**Records provided:**
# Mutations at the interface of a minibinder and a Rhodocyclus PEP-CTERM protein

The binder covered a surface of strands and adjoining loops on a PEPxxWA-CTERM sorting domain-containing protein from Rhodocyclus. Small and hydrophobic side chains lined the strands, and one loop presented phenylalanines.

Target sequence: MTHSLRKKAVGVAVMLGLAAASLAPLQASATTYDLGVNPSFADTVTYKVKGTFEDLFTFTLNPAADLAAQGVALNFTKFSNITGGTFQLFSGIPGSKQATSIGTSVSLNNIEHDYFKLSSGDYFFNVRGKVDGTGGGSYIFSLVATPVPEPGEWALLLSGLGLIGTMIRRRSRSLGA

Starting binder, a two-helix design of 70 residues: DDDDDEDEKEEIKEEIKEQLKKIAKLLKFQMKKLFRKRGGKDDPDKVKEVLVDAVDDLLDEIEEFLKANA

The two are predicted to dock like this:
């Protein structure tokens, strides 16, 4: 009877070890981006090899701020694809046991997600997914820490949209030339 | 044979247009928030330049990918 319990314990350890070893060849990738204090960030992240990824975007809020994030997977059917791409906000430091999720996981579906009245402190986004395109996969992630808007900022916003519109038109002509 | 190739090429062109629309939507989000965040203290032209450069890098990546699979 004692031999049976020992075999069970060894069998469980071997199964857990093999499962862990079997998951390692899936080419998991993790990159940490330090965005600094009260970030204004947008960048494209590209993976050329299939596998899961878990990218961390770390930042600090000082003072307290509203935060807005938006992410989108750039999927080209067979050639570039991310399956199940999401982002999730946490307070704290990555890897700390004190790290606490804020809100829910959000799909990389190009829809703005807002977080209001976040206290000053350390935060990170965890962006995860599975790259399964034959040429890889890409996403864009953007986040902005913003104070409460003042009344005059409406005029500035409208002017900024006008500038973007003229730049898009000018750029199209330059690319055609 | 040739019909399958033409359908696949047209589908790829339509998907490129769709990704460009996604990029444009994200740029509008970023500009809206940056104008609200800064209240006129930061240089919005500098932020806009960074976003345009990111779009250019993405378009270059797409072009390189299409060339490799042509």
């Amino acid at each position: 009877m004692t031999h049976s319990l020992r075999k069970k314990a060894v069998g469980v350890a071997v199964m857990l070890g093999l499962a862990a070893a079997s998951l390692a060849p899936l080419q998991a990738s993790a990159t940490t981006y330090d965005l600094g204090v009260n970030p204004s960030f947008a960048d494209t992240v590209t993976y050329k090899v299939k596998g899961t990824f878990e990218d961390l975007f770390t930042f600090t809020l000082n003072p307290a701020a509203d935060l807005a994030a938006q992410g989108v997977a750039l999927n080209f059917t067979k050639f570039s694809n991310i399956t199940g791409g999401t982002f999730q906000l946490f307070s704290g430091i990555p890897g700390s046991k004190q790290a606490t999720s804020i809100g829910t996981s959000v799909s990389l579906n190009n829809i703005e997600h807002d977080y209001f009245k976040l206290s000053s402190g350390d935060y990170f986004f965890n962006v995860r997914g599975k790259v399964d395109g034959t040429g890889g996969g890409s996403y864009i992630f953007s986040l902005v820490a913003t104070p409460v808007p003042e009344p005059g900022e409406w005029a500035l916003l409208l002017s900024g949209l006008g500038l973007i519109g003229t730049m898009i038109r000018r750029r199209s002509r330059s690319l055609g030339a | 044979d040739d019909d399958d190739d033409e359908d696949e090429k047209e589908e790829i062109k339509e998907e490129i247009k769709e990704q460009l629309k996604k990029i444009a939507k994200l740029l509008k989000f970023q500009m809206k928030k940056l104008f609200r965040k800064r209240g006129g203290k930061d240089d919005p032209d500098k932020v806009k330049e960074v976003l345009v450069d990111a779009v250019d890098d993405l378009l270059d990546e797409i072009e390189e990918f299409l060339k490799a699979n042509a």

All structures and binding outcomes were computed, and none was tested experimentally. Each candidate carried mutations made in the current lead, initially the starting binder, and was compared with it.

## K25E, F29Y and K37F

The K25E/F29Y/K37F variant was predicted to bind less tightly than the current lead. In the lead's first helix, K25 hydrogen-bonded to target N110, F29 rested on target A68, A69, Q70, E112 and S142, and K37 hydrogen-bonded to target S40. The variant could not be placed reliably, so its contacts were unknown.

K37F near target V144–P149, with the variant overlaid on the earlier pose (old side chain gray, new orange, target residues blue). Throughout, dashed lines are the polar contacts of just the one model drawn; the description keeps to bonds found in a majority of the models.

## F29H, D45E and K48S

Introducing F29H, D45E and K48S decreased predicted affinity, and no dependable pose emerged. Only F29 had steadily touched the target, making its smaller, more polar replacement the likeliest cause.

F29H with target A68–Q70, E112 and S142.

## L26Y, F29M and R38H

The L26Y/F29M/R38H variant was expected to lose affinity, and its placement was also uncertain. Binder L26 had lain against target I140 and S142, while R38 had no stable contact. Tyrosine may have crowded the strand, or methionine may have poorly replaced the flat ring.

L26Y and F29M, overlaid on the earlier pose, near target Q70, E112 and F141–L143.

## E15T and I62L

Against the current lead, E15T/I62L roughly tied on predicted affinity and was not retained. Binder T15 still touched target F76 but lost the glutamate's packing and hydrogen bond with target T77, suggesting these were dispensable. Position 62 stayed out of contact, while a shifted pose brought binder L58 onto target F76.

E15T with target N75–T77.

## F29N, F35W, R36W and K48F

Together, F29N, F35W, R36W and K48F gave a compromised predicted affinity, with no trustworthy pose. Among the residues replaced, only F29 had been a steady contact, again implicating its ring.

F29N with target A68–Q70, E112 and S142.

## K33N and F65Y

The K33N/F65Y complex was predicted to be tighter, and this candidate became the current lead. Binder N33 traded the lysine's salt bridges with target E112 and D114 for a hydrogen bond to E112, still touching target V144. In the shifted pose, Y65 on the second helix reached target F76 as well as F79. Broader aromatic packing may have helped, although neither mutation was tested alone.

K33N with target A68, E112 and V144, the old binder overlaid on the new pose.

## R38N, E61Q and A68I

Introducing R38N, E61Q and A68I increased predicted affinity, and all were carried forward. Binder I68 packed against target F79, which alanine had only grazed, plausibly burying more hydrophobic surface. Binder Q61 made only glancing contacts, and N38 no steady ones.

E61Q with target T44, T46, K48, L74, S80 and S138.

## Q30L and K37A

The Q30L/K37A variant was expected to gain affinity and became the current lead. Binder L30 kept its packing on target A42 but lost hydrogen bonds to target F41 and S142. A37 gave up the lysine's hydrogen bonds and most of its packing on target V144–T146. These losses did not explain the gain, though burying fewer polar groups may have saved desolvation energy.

--

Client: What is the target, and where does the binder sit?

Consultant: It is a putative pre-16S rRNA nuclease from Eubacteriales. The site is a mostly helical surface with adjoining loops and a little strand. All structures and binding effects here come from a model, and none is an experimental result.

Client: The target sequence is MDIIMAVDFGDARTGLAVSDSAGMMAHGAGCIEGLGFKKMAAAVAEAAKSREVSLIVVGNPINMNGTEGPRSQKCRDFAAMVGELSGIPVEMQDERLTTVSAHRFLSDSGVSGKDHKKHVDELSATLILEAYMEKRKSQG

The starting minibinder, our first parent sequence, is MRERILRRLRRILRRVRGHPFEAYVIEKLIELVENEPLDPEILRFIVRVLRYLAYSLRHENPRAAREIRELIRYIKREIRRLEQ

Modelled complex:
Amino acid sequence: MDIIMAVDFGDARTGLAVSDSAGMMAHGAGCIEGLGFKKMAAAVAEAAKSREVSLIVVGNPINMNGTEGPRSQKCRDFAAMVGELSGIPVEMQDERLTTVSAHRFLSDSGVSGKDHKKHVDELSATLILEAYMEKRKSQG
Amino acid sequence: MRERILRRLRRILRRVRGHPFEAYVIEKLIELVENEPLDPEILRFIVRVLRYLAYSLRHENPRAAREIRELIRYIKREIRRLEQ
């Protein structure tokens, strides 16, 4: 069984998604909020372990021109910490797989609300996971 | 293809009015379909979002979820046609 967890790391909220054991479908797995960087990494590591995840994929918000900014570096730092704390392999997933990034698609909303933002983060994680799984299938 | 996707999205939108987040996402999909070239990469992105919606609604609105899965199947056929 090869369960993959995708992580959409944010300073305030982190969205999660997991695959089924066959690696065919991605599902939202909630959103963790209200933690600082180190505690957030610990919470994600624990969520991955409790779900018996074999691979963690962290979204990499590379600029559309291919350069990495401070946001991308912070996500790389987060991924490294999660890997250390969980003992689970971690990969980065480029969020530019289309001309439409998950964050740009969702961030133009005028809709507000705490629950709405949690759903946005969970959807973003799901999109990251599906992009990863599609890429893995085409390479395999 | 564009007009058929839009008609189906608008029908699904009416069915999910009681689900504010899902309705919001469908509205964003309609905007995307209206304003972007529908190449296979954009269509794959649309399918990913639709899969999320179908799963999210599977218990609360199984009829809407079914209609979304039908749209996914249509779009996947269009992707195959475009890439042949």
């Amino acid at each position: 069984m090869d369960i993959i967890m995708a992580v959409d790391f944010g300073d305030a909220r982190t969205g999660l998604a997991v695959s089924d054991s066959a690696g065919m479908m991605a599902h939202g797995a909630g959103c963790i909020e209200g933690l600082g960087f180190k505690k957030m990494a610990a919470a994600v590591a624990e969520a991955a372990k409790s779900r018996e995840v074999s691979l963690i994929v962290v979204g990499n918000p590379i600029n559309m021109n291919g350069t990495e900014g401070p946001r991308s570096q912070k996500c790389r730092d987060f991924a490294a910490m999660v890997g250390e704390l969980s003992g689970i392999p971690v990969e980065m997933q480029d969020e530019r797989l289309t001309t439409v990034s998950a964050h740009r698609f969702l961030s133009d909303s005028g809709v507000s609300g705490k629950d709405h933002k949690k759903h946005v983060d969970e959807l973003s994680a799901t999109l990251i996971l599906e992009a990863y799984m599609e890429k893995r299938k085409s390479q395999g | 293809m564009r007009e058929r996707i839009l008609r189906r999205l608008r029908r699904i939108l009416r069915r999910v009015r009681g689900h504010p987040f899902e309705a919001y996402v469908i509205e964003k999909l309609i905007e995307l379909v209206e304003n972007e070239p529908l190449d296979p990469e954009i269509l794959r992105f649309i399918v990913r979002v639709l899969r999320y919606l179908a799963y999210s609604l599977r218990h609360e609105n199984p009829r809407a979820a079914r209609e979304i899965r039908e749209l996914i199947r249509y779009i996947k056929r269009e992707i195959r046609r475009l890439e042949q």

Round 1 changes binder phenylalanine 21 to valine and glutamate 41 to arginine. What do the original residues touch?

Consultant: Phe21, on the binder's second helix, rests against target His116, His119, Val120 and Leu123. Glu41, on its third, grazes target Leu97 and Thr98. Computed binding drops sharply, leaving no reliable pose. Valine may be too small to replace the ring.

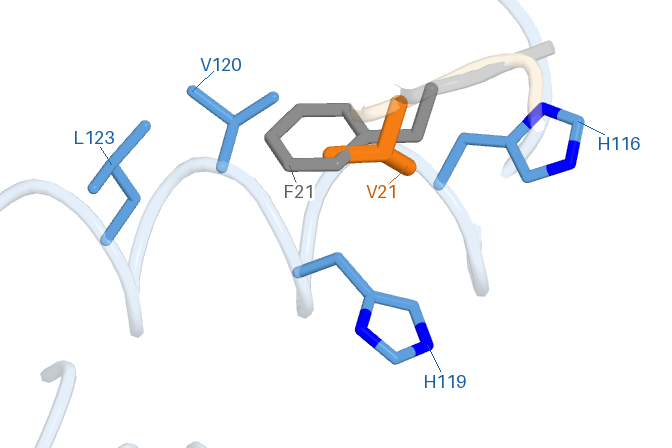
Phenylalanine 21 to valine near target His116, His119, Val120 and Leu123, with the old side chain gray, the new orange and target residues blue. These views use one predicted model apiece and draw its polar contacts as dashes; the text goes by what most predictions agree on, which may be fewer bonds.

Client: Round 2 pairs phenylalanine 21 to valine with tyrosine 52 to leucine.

**What you will do:** Select and copy every line of the listing with the word "ring".

**Task solution:**
The L26Y/F29M/R38H variant was expected to lose affinity, and its placement was also uncertain. Binder L26 had lain against target I140 and S142, while R38 had no stable contact. Tyrosine may have crowded the strand, or methionine may have poorly replaced the flat ring.
Together, F29N, F35W, R36W and K48F gave a compromised predicted affinity, with no trustworthy pose. Among the residues replaced, only F29 had been a steady contact, again implicating its ring.
Consultant: Phe21, on the binder's second helix, rests against target His116, His119, Val120 and Leu123. Glu41, on its third, grazes target Leu97 and Thr98. Computed binding drops sharply, leaving no reliable pose. Valine may be too small to replace the ring.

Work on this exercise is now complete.